# TEPREL-1B

TEPREL-1B is a liquid bi-propellant rocket engine developed by PLD Space, a Spanish company working towards a slot in the micro satellite launchers. This engine will be used in MIURA-1 a suborbital vehicle that will be able to carry a 100kg payload to 153km and also serve as a testbed for several technologies. The available specs of the engine are as follows:

**Propellants**: Liquid oxigen (LOX) & Rocket grade kerosne (RP1)**Engine cycle**: Pressure-fed (helium as pressurant)**Thrust (sea level)**: 30kN**Burn time**: 122 seconds

On top of this, we also know that the vehicle carries **1000l of LOX** and **600l of RP1** [1][2]

## Extended specs

Lets figure out additional specs of this engine! Most of the equations that I use here come or are derived from **Rocket Propulsion Elements** [3], an excellent book that goes over the ins and outs of rocket propulsion. Take all these results with a grain of salt, real values may be different from these results.

#### Mass flow rate

Because we know how much propellants the vehicle carries and the burn duration, we can easily estimate the mass flow rate.

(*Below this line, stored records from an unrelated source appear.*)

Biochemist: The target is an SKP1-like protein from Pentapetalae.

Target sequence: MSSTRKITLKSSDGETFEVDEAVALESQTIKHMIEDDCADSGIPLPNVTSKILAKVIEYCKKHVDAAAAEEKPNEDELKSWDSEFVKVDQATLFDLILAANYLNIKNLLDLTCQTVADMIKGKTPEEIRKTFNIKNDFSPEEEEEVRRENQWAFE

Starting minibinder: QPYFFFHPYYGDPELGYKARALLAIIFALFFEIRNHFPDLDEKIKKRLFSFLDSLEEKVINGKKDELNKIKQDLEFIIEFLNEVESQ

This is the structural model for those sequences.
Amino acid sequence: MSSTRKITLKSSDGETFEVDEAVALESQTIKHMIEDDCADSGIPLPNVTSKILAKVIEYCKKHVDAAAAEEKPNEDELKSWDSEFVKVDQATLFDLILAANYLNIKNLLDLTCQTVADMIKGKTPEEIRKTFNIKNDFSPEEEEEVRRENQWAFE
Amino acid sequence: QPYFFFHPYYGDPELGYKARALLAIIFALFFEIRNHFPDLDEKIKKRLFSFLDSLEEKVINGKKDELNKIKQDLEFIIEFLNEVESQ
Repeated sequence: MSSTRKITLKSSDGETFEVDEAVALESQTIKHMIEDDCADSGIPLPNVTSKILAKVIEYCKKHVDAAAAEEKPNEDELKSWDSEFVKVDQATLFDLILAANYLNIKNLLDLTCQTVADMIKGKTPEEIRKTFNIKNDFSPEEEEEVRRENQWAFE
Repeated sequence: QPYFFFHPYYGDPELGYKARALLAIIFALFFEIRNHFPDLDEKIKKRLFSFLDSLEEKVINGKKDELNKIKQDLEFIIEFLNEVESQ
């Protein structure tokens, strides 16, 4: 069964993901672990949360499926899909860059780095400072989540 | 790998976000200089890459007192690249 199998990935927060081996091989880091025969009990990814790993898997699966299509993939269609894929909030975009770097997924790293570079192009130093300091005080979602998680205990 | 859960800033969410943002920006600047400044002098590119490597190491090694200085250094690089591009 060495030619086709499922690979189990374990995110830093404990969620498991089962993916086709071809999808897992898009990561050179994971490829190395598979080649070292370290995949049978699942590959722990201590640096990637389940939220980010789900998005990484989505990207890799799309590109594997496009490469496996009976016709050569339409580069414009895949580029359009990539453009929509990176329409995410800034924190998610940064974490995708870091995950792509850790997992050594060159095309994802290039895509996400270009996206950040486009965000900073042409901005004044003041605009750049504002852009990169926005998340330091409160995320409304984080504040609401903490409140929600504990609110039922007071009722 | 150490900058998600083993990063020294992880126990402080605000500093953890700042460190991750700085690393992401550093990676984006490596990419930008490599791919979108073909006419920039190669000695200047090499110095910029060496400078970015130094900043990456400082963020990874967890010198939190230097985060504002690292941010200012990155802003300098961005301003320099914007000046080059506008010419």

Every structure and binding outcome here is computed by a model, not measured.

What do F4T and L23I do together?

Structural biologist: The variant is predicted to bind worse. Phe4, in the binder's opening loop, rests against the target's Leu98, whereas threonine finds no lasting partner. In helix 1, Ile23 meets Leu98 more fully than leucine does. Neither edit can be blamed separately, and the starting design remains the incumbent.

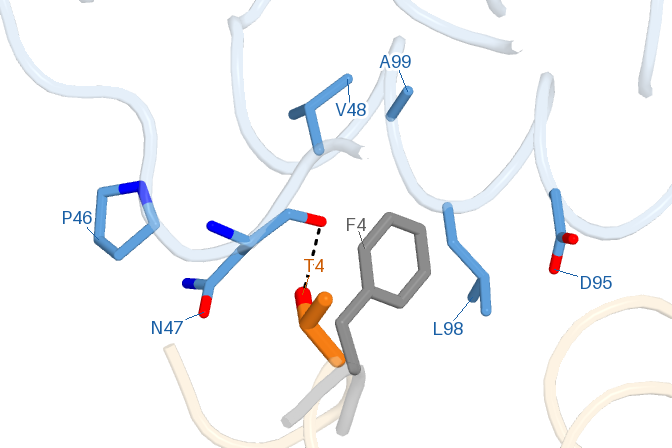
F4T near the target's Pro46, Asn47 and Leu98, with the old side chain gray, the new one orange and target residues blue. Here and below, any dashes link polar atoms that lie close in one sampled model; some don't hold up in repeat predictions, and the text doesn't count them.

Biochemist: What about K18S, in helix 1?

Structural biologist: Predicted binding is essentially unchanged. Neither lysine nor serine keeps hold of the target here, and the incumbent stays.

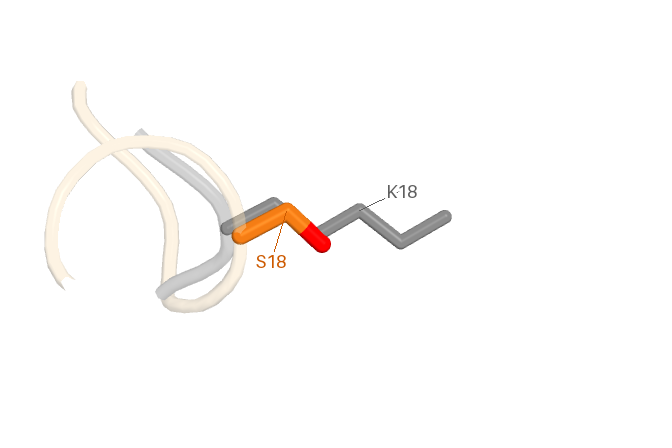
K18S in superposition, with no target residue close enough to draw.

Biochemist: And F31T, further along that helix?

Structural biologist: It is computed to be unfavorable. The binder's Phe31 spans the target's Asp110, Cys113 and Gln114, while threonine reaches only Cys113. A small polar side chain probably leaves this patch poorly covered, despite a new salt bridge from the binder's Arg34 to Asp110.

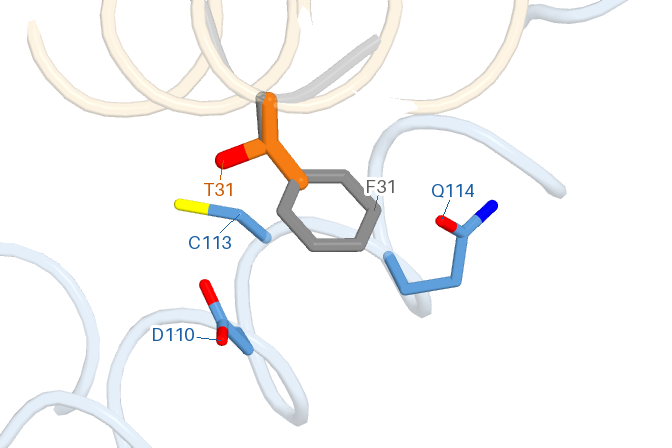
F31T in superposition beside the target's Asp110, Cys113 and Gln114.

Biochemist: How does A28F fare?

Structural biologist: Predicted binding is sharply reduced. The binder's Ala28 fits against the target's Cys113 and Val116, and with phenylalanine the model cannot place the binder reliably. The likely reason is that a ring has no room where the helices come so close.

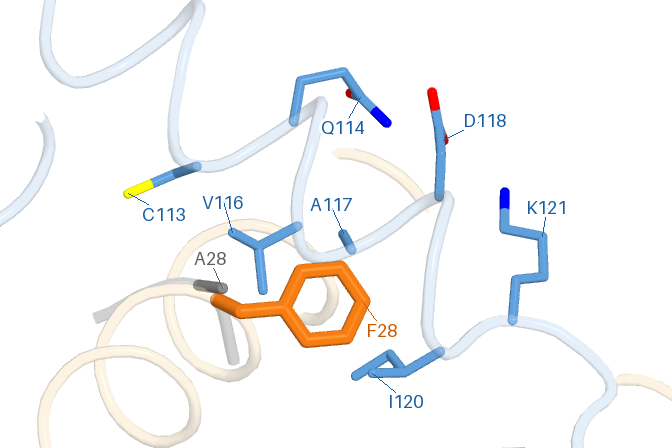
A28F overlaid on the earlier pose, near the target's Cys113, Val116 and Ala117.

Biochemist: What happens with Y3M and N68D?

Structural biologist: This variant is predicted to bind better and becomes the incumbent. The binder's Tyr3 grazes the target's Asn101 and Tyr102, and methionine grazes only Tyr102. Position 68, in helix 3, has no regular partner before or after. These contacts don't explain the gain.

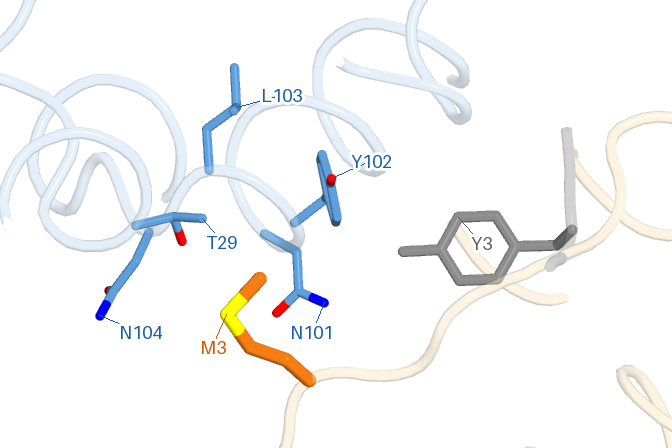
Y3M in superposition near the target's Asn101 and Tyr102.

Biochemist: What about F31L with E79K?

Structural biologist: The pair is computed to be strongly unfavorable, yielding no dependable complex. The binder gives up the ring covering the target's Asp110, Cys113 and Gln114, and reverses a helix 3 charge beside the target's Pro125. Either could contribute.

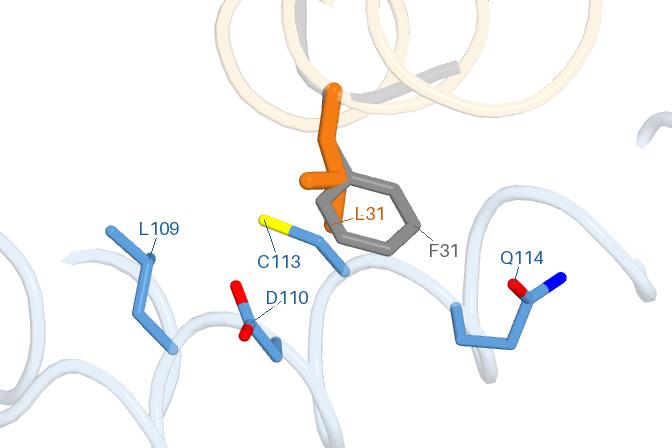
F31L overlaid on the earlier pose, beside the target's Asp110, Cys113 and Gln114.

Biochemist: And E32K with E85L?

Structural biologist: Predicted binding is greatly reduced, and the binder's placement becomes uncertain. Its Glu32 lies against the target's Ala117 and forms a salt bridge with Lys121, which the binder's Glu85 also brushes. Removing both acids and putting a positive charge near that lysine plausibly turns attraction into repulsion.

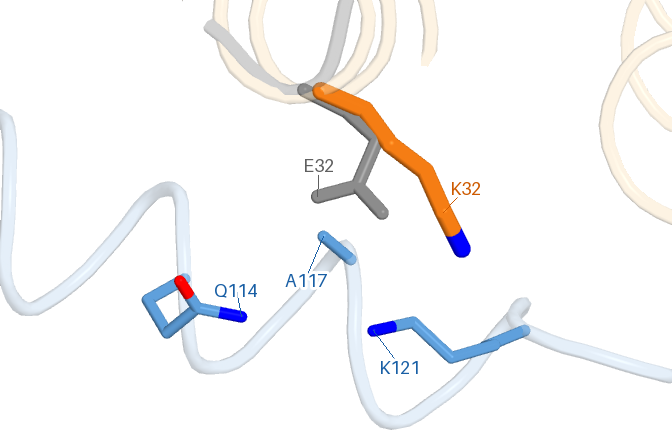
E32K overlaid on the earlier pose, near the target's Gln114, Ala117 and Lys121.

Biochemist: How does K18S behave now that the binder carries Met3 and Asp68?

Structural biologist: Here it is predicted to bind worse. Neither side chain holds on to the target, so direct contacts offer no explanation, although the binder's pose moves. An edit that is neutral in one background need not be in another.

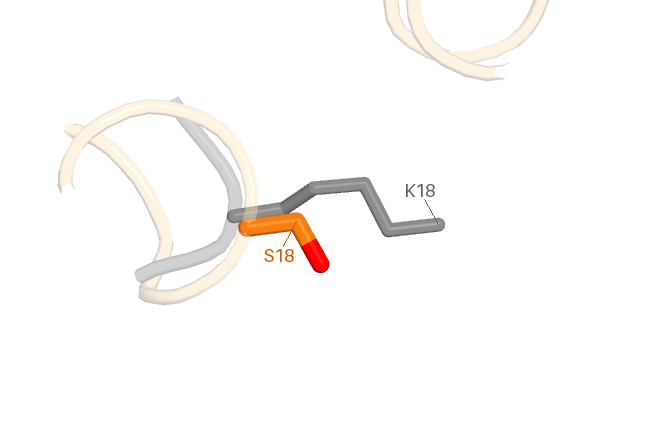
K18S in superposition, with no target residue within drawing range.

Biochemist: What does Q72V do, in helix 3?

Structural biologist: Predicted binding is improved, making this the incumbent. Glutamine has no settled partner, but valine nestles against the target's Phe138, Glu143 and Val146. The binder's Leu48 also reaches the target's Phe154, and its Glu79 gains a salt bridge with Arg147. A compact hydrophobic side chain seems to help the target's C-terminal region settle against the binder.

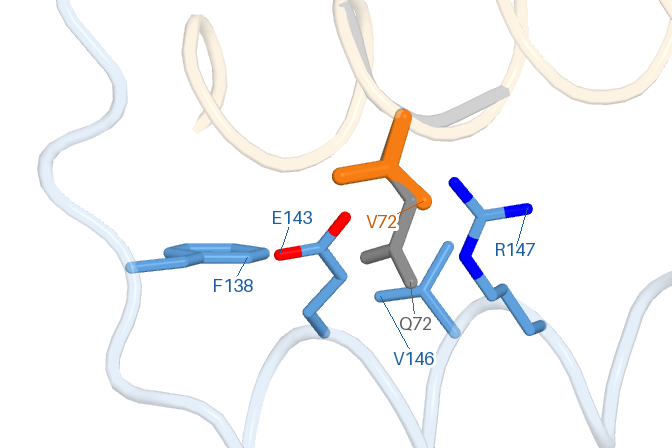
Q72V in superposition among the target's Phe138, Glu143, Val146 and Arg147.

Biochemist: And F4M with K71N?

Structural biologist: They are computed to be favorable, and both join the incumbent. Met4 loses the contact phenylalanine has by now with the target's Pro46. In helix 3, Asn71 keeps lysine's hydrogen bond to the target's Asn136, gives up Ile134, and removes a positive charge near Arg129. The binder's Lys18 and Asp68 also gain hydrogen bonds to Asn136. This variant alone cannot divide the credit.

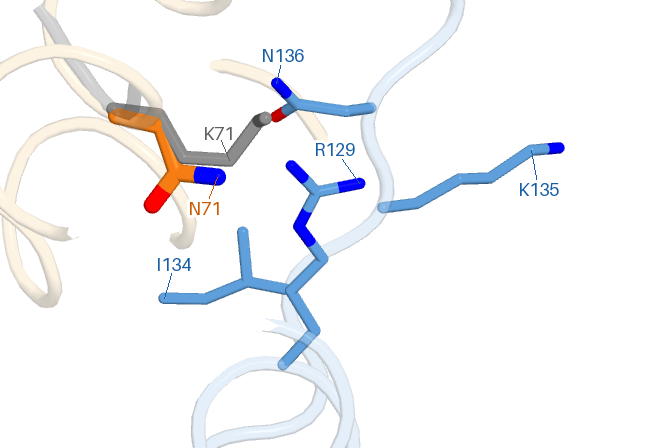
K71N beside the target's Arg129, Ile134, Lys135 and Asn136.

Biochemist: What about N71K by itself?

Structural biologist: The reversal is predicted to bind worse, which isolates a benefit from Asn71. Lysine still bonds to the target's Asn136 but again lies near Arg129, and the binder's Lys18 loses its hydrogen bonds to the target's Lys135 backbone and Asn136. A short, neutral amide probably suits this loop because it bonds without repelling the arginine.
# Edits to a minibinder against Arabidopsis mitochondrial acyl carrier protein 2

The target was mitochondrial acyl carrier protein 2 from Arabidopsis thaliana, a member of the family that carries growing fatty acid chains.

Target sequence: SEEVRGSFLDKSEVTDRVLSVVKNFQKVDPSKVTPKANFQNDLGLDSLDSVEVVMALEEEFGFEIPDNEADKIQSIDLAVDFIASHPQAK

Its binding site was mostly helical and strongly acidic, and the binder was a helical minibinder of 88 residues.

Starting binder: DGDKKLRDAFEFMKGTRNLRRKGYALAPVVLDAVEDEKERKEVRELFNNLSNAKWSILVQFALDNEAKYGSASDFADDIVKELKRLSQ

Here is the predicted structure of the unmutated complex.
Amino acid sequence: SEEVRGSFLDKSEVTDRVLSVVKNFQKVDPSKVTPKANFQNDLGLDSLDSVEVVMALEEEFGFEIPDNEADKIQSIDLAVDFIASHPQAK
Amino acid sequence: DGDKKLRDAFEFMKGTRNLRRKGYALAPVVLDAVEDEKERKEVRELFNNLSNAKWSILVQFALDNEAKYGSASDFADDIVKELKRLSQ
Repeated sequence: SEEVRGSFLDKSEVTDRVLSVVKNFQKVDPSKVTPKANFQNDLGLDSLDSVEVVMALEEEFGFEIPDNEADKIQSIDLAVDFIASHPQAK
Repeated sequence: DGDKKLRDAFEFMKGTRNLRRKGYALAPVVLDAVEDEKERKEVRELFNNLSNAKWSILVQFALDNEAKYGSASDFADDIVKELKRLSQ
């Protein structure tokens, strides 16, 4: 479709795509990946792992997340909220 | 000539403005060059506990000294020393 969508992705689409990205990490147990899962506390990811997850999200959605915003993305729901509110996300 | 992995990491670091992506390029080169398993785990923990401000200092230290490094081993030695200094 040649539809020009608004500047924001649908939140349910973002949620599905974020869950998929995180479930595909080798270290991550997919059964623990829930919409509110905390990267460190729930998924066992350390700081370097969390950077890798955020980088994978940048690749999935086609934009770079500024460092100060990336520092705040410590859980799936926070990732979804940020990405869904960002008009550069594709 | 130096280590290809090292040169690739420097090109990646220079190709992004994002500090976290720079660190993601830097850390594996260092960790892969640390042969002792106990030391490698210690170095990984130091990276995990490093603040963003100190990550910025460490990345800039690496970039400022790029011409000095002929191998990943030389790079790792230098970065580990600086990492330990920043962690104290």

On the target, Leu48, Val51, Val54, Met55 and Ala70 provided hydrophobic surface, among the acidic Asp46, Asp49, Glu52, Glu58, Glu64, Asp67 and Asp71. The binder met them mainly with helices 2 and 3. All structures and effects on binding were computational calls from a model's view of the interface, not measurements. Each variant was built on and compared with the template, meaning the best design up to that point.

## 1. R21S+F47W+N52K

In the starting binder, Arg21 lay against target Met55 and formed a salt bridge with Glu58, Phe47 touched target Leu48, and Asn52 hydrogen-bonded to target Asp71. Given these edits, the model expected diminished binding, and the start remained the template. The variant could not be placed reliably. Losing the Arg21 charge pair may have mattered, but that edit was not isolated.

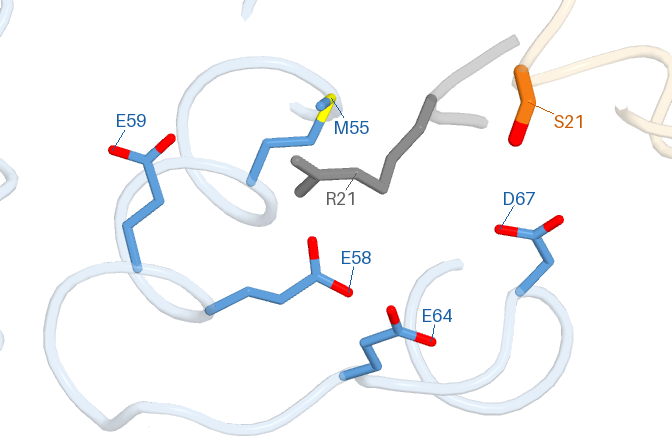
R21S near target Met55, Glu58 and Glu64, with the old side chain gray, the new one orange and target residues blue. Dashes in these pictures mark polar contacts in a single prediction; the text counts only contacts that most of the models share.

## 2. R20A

$m_{LOX} = 1000 \cdot 1.141 = 1141 \text{kg}$

Where $1.141$ is the density of LOX.

$m_{RP1} = 600 \cdot 0.820 = 492 \text{kg}$

Where $0.820$ is the density of RP1.

$\dot{m} =\frac{1141 + 492}{122} = \mathbf{13.38 \text{kg/s}}$. This is probably over estimating the actual value, in reality we would need to account for losses due to evaporation of LOX and they probably won’t empty the tanks 100%.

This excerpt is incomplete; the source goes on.